Deep in the Heart of Texas

The stars at night are big and bright
Deep in the heart of Texas
The prairie sky is wide and high
Deep in the heart of Texas

The sage in bloom is like perfume
Deep in the heart of Texas
Reminds me of the one that I love
Deep in the heart of Texas

The coyotes wail along the trail
Deep in the heart of Texas
The rabbits rush around the brush
Deep in the heart of Texas

The cowboys cry, “Ki yippee yi!”
Deep in the heart of Texas
The dogies bawl and bawl and bawl
Deep in the heart of Texas

The stars at night are big and bright
Deep in the heart of Texas
The prairie sky is wide and high
Deep in the heart of Texas

The 1941 “Deep in the Heart of Texas” song features lyrics by June Hershey and music by Don Swander. The song was recorded by Perry Como withTed Weems and His Orchestra on December 9 of that year for Decca Recordsin Los Angeles, California. It was a single release on the flip side of the song “Ollie Ollie Out’s In Free.” “Deep in the Heart of Texas” spent five weeks at the top of Your Hit Parade in 1942.

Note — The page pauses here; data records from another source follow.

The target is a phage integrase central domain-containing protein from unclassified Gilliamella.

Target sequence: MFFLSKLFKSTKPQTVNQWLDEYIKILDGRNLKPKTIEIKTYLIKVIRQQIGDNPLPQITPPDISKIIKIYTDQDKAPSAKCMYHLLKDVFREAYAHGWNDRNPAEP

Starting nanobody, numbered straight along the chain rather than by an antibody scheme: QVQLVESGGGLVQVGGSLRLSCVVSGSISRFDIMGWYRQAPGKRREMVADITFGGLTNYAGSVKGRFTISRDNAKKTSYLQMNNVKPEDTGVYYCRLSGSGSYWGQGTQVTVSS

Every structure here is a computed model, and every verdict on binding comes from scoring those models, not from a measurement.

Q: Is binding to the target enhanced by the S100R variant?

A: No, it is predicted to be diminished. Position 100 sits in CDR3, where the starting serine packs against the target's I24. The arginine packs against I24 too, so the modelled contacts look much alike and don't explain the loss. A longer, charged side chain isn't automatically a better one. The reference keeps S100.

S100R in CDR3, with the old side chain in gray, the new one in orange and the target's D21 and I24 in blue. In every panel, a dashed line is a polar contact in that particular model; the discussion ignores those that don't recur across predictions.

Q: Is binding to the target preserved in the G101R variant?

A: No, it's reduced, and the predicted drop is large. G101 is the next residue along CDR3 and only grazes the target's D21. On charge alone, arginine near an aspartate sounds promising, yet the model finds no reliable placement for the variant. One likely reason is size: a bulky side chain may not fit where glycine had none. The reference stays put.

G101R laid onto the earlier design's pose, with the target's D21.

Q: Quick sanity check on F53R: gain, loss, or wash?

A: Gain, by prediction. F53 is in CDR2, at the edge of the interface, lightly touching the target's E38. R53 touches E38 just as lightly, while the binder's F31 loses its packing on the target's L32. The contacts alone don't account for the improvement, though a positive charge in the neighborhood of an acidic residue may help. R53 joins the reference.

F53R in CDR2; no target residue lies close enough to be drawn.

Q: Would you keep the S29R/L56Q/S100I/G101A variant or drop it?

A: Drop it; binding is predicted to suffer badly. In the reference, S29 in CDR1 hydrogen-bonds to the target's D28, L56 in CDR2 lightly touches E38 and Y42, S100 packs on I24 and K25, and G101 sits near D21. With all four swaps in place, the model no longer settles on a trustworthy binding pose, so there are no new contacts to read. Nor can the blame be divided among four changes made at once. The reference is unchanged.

America .. Star Spangled Banner

Oh, say can you see by the dawn’s early light
What so proudly we hailed at the twilight’s last gleaming?
Whose broad stripes and bright stars thru the perilous fight,
O’er the ramparts we watched were so gallantly streaming?
And the rocket’s red glare, the bombs bursting in air,
Gave proof through the night that our flag was still there.
Oh, say does that star-spangled banner yet wave
O’er the land of the free and the home of the brave?

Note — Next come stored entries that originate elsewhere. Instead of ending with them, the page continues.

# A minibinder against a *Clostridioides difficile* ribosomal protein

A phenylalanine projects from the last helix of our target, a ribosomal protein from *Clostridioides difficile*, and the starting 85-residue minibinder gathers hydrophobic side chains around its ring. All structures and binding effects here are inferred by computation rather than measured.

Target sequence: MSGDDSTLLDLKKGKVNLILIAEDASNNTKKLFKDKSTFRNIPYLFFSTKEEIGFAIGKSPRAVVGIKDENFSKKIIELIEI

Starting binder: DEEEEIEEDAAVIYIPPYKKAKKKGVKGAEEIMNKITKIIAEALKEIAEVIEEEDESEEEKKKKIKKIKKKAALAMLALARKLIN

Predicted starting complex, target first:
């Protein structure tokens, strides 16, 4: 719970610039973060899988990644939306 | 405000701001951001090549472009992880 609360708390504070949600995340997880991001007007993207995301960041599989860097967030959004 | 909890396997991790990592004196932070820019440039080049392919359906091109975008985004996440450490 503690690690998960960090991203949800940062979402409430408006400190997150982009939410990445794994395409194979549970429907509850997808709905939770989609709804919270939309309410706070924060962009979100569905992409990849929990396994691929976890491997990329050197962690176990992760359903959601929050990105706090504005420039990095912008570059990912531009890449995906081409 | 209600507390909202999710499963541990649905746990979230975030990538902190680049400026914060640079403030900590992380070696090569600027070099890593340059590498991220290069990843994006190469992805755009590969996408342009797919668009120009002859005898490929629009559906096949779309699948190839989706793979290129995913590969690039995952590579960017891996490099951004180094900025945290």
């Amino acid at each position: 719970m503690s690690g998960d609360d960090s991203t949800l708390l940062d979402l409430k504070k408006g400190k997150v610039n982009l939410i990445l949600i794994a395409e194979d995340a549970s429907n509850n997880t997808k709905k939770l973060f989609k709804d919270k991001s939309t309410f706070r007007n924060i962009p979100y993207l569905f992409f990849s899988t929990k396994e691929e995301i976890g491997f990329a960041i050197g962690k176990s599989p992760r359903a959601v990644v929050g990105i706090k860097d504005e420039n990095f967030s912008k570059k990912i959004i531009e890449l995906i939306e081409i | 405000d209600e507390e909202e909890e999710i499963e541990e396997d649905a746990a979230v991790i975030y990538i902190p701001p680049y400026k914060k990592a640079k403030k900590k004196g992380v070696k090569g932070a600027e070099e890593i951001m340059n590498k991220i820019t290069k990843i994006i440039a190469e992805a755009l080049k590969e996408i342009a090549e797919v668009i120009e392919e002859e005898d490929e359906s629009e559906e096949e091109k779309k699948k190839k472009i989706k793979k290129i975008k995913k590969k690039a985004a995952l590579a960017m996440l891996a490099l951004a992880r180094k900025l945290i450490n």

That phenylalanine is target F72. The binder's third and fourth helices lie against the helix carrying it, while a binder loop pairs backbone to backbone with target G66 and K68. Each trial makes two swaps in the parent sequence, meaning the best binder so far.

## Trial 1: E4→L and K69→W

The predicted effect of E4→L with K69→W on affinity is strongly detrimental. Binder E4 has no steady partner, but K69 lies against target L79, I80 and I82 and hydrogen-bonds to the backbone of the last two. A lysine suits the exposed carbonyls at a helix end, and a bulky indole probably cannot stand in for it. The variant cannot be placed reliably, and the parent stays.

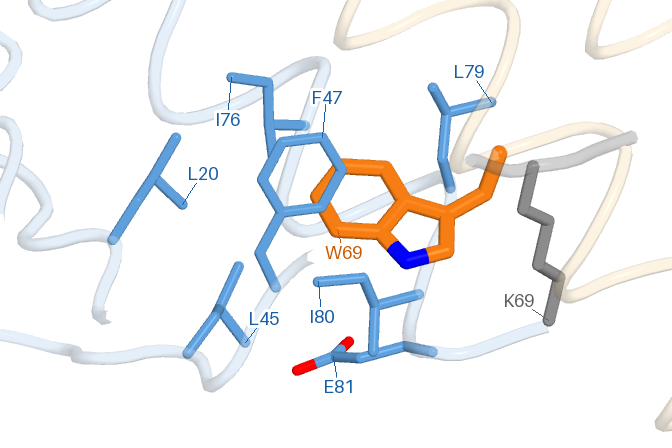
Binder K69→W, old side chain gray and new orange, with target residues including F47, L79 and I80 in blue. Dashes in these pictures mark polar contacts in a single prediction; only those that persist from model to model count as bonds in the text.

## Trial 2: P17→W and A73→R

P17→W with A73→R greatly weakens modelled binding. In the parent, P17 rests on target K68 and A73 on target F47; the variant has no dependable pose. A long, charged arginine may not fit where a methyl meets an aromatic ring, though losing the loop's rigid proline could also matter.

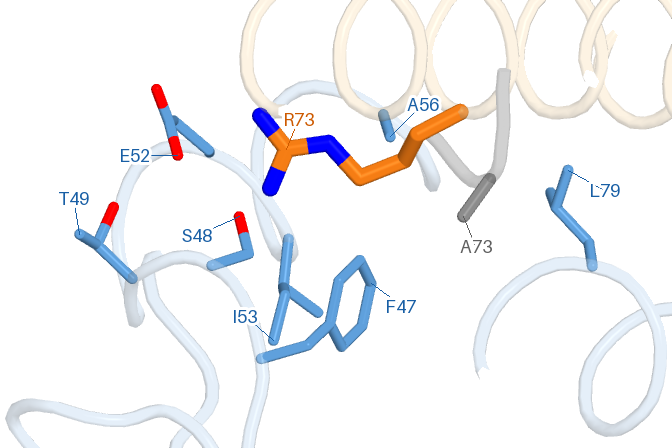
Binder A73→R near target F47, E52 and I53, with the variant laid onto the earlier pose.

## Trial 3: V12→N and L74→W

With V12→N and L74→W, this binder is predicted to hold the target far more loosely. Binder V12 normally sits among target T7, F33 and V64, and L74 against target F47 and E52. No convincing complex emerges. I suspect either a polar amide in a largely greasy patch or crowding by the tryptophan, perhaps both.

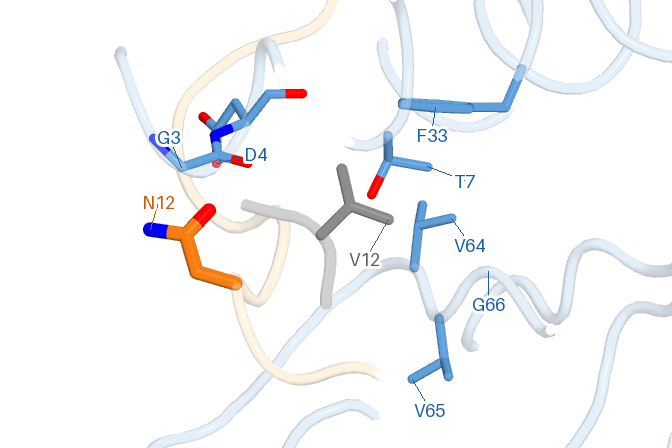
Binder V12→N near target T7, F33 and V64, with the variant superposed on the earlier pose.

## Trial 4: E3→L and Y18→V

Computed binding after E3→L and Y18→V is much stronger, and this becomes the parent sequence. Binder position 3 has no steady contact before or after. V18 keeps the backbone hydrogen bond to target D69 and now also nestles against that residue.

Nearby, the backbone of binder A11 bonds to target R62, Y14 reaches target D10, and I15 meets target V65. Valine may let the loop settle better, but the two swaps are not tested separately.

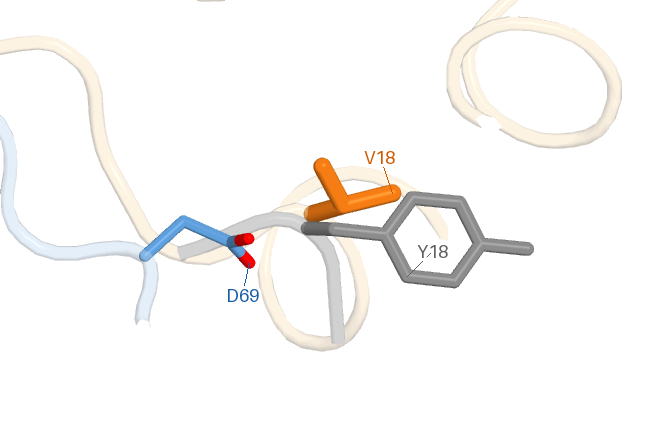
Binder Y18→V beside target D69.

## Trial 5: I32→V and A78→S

On the shore, dimly seen through the mists of the deep,
Where the foe’s haughty host in dread silence reposes,
What is that which the breeze, o’er the towering steep,
As it fitfully blows, half conceals, half discloses?
Now it catches the gleam of the morning’s first beam,
In full glory reflected now shines in the stream:
‘Tis the star-spangled banner! Oh long may it wave
O’er the land of the free and the home of the brave!

And where is that band who so vauntingly swore
That the havoc of war and the battle’s confusion,
A home and a country should leave us no more!
Their blood has washed out their foul footsteps’ pollution.
No refuge could save the hireling and slave
From the terror of flight, or the gloom of the grave:
And the star-spangled banner in triumph doth wave
O’er the land of the free and the home of the brave!

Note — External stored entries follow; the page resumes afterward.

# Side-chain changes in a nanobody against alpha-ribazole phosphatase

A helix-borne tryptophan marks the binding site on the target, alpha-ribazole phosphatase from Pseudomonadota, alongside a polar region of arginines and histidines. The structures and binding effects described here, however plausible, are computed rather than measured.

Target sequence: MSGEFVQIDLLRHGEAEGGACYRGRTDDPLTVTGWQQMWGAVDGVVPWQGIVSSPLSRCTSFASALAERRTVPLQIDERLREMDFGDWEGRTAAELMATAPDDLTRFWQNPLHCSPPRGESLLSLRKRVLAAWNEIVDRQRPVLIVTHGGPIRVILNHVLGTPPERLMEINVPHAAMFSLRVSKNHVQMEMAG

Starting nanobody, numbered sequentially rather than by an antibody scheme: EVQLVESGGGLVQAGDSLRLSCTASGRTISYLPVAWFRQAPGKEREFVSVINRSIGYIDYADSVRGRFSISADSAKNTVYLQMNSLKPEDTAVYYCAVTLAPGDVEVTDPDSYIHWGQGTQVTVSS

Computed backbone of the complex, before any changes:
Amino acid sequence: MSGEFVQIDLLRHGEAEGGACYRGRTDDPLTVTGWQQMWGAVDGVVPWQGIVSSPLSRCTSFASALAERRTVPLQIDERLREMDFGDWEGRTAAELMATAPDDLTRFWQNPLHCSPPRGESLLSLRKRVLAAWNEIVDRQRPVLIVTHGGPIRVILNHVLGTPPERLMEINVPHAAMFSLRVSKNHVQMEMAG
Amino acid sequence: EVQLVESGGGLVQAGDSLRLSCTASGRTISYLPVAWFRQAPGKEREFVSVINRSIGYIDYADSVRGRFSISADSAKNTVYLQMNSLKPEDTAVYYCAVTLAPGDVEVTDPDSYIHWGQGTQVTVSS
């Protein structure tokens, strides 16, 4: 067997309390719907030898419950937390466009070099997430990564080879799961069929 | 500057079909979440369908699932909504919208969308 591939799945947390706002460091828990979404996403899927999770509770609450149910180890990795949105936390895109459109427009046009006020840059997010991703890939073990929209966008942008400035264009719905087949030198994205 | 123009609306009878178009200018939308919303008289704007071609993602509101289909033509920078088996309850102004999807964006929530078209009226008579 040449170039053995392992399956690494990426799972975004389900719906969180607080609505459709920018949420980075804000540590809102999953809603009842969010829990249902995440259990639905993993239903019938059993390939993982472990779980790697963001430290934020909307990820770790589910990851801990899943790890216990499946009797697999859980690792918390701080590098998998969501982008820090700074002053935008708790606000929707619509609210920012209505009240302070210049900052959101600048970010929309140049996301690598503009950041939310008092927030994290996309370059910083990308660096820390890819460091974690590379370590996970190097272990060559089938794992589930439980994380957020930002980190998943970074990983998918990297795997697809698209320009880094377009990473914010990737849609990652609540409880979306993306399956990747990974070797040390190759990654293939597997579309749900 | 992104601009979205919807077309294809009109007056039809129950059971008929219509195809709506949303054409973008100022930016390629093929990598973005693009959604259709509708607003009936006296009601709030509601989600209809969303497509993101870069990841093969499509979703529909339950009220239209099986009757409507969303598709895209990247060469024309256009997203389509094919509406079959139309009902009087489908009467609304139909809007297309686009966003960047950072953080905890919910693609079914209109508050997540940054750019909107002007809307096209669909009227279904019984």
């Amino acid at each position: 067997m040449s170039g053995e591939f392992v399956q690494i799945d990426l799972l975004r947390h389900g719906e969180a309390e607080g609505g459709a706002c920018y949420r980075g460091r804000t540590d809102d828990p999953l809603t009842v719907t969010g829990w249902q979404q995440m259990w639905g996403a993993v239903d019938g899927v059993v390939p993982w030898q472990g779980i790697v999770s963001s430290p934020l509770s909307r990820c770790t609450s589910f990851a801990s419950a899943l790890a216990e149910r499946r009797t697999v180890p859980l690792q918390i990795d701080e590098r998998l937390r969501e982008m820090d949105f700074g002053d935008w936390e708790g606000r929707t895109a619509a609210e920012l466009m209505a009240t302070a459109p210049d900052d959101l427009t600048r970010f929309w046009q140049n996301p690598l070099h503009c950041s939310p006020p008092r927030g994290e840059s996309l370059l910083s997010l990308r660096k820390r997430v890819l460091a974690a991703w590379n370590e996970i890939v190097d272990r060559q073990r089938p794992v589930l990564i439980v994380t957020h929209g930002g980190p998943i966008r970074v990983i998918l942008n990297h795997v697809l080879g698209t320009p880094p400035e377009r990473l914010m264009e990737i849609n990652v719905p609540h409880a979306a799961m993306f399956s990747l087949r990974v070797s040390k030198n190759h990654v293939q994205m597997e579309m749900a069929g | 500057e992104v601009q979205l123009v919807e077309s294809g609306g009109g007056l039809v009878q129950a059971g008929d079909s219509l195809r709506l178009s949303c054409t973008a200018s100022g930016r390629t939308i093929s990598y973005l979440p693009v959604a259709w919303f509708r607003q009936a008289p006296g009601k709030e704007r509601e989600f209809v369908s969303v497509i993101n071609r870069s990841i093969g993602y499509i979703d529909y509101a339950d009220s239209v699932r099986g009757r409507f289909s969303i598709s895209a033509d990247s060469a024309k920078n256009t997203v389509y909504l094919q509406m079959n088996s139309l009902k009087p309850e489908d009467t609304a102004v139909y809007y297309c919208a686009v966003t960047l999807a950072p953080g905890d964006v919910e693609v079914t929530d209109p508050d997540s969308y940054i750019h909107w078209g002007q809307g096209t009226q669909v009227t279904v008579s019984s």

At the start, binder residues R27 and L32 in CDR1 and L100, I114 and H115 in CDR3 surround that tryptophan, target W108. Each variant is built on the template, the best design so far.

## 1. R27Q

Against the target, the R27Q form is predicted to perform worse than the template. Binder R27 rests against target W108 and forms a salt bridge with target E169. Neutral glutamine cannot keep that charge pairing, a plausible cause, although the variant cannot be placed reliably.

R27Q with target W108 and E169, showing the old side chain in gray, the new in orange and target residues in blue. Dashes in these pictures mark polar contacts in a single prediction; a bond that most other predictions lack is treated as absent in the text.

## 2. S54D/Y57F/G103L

Oh! thus be it ever, when freemen shall stand
Between their loved home and the war’s desolation!
Blest with victory and peace, may the heav’n rescued land
Praise the Power that hath made and preserved us a nation.
Then conquer we must, when our cause it is just,
And this be our motto: “In God is our trust.”
And the star-spangled banner in triumph shall wave
O’er the land of the free and the home of the brave!